7 Steps To Convert Calls Into New Patient Visits

Do you feel like your front desk staff struggles with answering the phone? Are they not meeting your expectations? Are you looking for a way to increase revenue without increasing your costs? It may be time to adjust your approach. By simply converting a higher percentage of the calls coming into your practice, you can literally make more out of what you already have.

7 Steps To Convert Calls Into New Patient Visits

If you are looking for a good place to start, consider these seven steps to help you convert new patient calls.

1. Empower Your Dental Office Staff

It’s easy to overlook how important the person who answers your office phone is. More importantly, that person may have no idea how important they are. If she’s not effective, the practice cannot reach its full potential. Spend the time with this person or group of people to help them understand how their performance directly impacts the practice. Explain to her what you expect, how you want the practice represented, and set realistic goals for her to live up to. Reiterate these expectations frequently.

2. Establish a Baseline

It is impossible to track the progress without establishing a baseline. This is a simple starting point to help you outline goals and expectations. One baseline assessment may be to tabulate the number of incoming new patients your practice receives. Compare the number answered by your staff to the number that go to your voicemail or answering service.
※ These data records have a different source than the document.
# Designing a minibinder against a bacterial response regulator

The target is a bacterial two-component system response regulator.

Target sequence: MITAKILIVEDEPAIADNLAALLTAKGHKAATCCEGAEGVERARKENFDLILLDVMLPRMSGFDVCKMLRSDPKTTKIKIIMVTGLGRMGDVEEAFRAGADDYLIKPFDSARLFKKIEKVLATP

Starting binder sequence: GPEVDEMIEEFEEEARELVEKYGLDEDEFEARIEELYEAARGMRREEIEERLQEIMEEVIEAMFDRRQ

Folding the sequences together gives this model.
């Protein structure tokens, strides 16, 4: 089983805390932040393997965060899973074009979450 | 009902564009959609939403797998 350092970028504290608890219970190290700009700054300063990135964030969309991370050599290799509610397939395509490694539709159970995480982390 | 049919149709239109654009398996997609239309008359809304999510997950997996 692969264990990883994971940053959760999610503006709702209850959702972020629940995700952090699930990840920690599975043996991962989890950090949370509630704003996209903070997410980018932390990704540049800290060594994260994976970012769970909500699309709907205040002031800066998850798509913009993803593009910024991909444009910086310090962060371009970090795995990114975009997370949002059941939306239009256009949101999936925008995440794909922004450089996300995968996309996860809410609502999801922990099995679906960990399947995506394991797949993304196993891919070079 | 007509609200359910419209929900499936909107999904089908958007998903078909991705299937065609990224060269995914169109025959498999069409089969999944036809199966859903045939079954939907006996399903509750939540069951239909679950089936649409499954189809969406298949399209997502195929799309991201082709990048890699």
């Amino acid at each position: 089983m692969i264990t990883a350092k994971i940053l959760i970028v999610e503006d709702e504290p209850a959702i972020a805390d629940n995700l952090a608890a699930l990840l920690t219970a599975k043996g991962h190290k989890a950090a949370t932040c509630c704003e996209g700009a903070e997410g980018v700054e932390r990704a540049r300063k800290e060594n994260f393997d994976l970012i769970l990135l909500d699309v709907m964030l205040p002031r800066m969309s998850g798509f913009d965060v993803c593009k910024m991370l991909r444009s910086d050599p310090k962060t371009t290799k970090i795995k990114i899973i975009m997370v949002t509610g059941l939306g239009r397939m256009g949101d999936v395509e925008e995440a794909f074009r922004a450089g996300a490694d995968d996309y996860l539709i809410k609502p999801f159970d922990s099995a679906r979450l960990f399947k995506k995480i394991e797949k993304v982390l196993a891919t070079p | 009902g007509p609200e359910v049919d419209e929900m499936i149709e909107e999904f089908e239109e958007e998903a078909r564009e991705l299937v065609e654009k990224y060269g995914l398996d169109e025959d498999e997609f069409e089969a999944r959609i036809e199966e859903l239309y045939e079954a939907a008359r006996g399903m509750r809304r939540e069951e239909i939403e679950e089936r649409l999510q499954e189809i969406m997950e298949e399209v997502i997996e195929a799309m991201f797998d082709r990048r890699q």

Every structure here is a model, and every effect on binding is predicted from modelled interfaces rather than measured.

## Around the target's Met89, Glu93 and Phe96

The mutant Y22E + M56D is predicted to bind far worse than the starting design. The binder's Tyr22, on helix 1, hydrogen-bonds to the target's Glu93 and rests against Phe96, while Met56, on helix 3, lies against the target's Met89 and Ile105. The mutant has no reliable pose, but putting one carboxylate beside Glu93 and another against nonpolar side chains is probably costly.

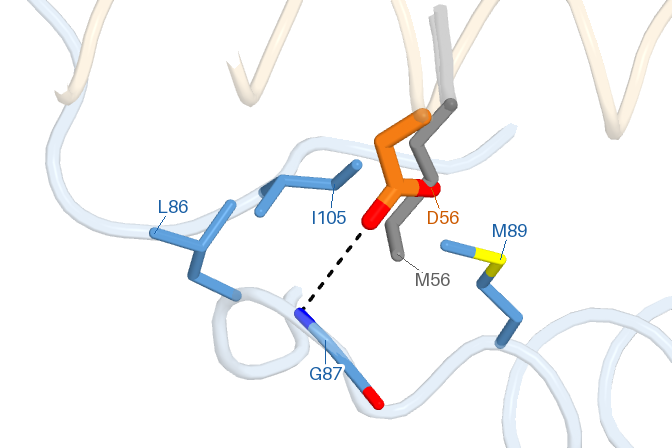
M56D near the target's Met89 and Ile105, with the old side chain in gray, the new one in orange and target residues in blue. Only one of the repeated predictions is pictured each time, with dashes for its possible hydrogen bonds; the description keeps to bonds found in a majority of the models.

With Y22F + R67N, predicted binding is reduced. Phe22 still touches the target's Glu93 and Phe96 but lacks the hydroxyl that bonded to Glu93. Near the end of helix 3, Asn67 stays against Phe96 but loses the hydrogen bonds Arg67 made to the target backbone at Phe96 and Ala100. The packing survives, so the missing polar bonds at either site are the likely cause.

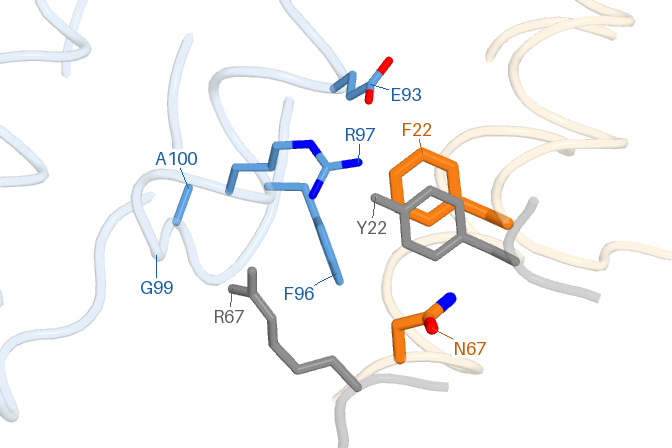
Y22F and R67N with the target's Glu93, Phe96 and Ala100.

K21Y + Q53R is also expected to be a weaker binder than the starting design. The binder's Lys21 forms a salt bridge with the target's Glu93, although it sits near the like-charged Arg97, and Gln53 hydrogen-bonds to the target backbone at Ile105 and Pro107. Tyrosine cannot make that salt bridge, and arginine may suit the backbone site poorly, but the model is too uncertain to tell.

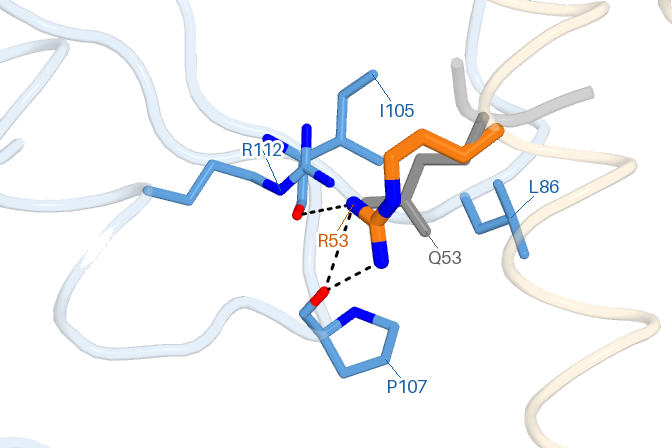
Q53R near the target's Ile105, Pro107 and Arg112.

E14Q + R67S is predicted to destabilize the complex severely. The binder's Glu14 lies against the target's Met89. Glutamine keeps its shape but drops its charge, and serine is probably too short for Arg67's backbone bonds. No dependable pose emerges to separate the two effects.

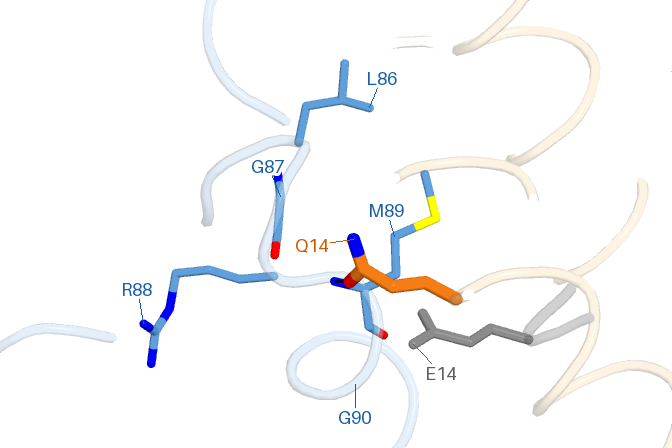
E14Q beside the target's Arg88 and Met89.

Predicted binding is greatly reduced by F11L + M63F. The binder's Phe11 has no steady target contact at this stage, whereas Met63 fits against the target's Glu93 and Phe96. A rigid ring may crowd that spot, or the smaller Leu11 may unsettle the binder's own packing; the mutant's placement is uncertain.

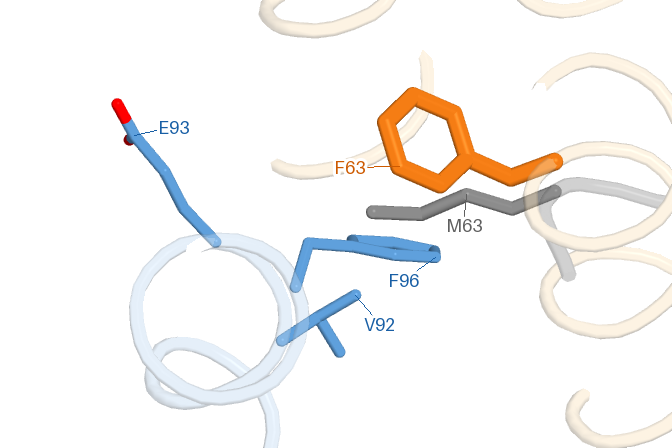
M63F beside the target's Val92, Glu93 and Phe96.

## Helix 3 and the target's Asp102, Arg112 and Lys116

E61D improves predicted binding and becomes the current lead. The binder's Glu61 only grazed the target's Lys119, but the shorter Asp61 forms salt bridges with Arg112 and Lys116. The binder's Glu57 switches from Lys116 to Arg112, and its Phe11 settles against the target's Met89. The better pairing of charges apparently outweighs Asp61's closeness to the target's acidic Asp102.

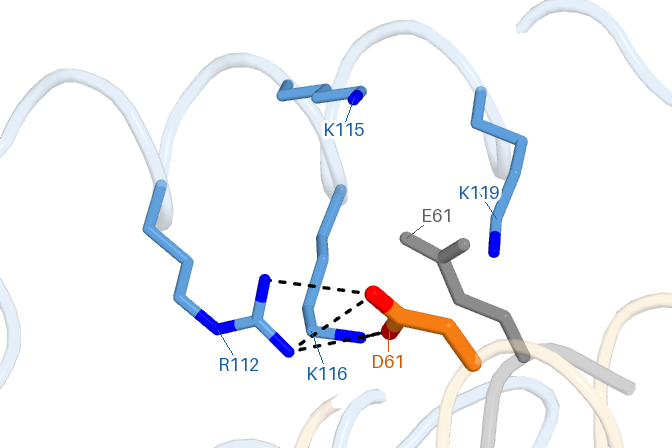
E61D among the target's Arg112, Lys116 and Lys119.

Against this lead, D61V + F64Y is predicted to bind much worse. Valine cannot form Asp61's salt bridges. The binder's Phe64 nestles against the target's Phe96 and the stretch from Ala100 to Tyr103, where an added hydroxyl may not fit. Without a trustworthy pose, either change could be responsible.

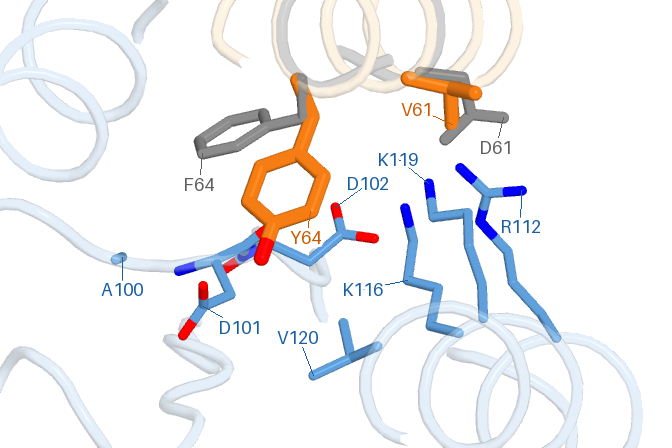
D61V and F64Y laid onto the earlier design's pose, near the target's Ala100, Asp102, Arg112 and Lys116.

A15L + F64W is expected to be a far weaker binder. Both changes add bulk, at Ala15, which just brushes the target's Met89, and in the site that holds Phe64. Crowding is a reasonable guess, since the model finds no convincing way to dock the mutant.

Another starting point to establish is how the phone is being answered. Consider the number of rings, the amount of time people are placed on hold, the greeting and answers for commonly asked questions. Evaluate your baseline and use it as a spring board for how you want things done moving forward.

3. Make a Plan

At Ads Next, we work with dozens of dentists around the United States and we’ve found after monitoring hundreds of new patient calls, a majority will fall into 5 or 6 categories. They will mainly have to do with basic questions about the practice, dental services, insurance questions or financing concerns. We find that within the same office, even by the same receptionist, the same questions are answered differently each time.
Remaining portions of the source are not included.